(Stored data)
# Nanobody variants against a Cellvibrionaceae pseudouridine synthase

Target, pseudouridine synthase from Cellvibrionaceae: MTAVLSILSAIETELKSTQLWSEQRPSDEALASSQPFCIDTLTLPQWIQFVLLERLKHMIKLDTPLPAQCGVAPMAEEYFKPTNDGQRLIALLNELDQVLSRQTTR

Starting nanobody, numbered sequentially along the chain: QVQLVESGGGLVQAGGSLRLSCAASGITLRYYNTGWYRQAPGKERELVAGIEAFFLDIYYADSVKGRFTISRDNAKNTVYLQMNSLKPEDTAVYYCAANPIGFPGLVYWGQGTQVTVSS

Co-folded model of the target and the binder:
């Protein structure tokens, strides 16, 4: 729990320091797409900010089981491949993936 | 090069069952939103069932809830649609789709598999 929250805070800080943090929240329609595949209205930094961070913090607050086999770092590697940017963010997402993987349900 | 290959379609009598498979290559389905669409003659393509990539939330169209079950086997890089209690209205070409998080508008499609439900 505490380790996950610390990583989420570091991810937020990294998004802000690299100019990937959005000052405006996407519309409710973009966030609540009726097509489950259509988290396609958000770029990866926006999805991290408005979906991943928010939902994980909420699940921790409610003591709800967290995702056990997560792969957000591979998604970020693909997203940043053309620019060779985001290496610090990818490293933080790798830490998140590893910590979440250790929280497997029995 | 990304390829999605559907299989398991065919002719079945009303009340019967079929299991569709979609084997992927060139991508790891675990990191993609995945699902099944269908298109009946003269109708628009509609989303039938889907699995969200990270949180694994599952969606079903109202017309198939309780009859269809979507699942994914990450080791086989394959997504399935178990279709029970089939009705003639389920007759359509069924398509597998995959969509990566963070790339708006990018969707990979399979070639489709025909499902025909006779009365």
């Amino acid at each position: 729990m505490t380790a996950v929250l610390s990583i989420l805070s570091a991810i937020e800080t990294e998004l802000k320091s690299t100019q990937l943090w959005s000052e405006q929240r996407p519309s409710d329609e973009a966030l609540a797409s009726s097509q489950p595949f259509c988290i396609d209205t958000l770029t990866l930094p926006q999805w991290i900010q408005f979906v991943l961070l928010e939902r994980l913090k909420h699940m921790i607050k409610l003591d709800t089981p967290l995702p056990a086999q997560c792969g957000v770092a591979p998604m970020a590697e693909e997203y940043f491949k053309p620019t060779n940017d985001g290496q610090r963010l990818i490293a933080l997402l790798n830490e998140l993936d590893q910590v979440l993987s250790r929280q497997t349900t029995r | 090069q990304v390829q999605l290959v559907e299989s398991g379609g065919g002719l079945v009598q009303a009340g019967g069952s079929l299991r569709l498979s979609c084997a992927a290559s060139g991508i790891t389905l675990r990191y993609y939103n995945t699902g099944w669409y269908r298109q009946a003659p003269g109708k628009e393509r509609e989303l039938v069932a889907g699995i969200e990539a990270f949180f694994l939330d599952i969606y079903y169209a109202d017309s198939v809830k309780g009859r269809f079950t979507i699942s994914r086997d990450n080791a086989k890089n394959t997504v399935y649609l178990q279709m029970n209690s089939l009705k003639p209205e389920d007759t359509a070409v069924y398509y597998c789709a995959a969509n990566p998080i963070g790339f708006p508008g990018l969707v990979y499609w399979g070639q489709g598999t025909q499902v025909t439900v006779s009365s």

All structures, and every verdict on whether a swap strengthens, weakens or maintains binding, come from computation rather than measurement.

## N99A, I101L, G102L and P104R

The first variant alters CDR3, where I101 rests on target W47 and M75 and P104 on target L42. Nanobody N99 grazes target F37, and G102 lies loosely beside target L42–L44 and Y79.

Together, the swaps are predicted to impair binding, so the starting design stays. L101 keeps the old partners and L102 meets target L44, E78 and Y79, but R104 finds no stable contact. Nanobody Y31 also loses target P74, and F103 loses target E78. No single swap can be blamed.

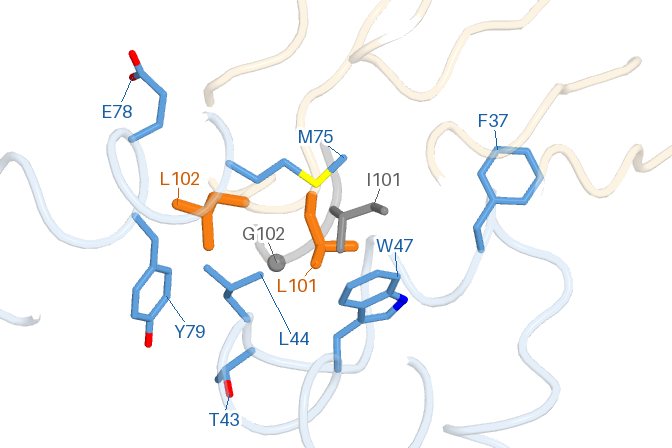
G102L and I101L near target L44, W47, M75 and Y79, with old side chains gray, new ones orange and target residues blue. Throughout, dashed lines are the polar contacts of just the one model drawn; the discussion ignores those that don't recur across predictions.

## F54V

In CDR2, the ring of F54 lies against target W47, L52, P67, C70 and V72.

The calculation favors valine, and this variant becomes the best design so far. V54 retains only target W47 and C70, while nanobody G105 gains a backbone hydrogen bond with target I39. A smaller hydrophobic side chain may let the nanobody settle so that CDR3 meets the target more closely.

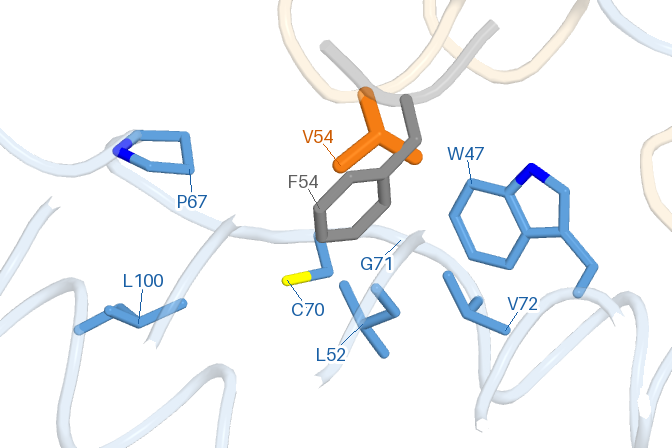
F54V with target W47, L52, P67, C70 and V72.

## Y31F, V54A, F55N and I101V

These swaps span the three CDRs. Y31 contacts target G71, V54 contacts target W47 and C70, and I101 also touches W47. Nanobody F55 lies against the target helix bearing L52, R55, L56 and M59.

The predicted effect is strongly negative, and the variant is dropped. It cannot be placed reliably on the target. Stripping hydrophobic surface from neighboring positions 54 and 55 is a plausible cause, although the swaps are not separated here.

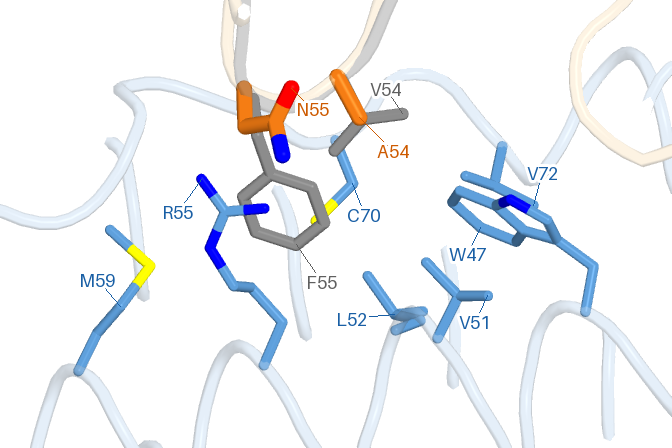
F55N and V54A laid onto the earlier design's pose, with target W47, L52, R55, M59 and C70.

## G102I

**WHAT NEEDS TO BE DONE**. Print, exactly and without pictures, the lines from the one holding "## Y31F, V54A, F55N and I101V" through the last line of the entries above, both included.

**ANSWER SECTION**.
## Y31F, V54A, F55N and I101V

These swaps span the three CDRs. Y31 contacts target G71, V54 contacts target W47 and C70, and I101 also touches W47. Nanobody F55 lies against the target helix bearing L52, R55, L56 and M59.

The predicted effect is strongly negative, and the variant is dropped. It cannot be placed reliably on the target. Stripping hydrophobic surface from neighboring positions 54 and 55 is a plausible cause, although the swaps are not separated here.

F55N and V54A laid onto the earlier design's pose, with target W47, L52, R55, M59 and C70.

## G102I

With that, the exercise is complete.